Available data:
::::

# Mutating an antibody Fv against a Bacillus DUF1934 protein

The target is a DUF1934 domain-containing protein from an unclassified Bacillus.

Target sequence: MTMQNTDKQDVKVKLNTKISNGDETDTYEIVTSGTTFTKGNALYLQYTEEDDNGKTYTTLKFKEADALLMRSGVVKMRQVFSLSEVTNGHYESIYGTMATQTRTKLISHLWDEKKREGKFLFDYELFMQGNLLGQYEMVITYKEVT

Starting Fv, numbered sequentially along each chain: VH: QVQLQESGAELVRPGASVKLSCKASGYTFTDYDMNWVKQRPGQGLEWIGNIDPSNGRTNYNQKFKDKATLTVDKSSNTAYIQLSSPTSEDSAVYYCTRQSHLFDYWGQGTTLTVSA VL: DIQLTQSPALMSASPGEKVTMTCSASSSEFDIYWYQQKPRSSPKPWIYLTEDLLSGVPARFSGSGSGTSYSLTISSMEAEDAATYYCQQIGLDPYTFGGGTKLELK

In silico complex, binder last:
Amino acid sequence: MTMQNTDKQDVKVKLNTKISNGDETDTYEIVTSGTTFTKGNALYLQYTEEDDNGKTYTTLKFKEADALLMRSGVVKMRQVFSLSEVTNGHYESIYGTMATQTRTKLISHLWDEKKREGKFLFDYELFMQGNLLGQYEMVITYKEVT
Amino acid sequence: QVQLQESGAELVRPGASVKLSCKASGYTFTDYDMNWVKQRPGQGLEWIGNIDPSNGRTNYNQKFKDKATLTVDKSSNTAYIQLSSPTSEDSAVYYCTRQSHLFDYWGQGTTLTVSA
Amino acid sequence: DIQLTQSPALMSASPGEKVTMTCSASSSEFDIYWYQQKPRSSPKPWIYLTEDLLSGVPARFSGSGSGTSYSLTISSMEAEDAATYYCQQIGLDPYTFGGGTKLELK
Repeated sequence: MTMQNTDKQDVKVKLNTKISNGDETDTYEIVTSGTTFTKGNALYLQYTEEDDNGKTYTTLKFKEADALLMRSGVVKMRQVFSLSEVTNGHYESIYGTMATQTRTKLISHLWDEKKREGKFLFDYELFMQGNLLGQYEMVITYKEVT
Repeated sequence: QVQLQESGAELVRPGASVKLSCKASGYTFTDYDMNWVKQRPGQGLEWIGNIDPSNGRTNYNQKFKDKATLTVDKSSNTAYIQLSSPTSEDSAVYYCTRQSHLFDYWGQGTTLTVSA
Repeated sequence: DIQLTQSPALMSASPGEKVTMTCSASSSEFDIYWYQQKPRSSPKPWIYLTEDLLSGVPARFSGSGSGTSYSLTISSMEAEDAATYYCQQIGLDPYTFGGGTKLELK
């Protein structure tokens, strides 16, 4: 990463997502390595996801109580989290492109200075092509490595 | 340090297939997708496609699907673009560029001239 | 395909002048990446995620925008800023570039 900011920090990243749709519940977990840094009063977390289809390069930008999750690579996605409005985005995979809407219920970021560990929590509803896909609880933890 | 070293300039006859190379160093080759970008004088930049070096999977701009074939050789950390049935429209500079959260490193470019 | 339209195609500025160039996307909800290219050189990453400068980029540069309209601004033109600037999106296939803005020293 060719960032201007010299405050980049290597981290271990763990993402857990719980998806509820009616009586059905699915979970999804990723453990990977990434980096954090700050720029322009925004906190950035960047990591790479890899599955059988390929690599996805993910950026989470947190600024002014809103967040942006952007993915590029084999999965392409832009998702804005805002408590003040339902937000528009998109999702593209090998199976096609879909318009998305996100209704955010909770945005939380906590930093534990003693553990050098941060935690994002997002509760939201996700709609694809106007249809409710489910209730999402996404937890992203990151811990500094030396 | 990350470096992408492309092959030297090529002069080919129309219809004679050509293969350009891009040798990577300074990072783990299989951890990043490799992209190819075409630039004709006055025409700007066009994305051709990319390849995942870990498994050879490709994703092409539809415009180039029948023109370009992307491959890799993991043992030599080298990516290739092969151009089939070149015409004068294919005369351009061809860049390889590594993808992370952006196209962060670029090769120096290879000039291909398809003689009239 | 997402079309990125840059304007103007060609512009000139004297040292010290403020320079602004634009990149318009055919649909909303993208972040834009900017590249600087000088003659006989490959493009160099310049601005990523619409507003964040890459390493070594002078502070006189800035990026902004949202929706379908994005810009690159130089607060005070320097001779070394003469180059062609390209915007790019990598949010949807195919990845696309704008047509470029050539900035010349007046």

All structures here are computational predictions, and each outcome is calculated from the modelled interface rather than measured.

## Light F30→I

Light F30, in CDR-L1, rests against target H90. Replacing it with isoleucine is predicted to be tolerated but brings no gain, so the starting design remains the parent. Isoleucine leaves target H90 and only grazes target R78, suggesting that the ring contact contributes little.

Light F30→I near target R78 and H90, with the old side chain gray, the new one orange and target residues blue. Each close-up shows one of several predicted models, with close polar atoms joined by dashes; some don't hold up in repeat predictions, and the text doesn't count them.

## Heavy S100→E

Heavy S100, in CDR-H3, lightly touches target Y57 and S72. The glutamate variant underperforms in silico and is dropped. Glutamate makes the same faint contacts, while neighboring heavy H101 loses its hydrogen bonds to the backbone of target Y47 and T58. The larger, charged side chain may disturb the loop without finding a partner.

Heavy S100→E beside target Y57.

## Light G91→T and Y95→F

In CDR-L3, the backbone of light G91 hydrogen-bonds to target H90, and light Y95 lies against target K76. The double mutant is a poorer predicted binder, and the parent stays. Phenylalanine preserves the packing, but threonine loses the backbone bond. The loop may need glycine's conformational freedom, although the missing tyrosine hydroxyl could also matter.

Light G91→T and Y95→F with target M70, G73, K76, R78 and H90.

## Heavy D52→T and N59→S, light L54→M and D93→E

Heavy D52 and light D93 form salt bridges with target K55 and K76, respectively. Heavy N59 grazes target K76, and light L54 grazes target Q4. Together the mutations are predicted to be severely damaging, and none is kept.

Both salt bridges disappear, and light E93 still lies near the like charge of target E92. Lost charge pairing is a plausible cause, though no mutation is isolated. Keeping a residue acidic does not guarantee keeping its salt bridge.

::::

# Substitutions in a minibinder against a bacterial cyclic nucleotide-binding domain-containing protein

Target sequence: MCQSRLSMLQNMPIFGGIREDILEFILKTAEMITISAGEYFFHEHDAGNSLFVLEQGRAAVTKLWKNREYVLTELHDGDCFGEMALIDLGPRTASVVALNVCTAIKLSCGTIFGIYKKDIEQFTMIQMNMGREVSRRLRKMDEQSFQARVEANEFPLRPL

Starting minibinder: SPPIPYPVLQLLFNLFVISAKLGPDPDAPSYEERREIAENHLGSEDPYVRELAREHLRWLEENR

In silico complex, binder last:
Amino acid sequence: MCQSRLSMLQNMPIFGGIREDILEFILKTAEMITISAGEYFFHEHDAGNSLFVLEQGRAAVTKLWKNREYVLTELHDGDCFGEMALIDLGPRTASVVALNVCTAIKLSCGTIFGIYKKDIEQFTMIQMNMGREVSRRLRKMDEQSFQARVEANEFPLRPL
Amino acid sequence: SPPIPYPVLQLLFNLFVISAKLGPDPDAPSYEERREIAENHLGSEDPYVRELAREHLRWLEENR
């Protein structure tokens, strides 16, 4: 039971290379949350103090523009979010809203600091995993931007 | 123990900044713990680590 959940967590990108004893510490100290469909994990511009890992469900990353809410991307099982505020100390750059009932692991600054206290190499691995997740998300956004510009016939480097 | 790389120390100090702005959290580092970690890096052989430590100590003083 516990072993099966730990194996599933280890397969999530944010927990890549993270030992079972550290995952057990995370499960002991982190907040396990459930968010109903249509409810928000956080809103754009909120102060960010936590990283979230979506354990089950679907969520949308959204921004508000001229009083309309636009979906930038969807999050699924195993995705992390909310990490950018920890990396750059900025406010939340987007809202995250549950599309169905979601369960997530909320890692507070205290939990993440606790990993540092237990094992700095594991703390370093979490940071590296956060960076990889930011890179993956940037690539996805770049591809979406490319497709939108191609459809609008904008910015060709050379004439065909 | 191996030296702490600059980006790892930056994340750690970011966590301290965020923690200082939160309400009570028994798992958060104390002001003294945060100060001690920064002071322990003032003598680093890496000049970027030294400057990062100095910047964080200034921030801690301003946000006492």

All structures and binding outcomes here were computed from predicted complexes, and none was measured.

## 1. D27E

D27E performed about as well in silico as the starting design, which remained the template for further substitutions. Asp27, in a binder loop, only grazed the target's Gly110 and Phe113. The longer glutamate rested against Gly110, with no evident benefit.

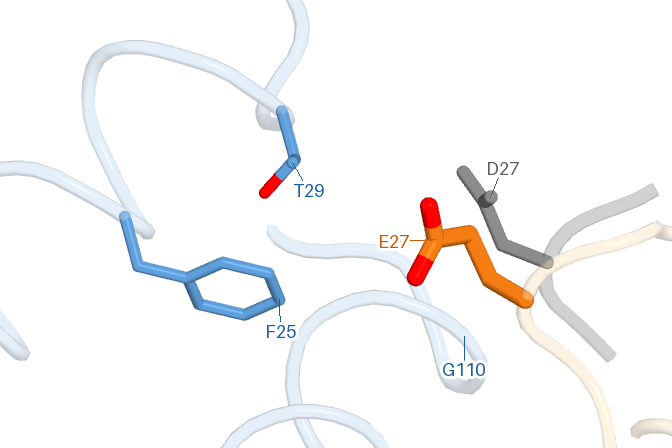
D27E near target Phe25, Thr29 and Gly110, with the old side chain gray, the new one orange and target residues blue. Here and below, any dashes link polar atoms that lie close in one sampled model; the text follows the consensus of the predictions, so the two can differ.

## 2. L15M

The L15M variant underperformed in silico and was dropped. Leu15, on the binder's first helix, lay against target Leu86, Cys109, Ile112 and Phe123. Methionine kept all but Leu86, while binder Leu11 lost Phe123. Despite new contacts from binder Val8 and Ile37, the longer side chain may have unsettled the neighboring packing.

::::

Task statement: Of the lines above, output exactly those from the line bearing "All structures and" through the line bearing "D27E performed about", inclusive.

Response to this task:
All structures and binding outcomes here were computed from predicted complexes, and none was measured.

## 1. D27E

D27E performed about as well in silico as the starting design, which remained the template for further substitutions. Asp27, in a binder loop, only grazed the target's Gly110 and Phe113. The longer glutamate rested against Gly110, with no evident benefit.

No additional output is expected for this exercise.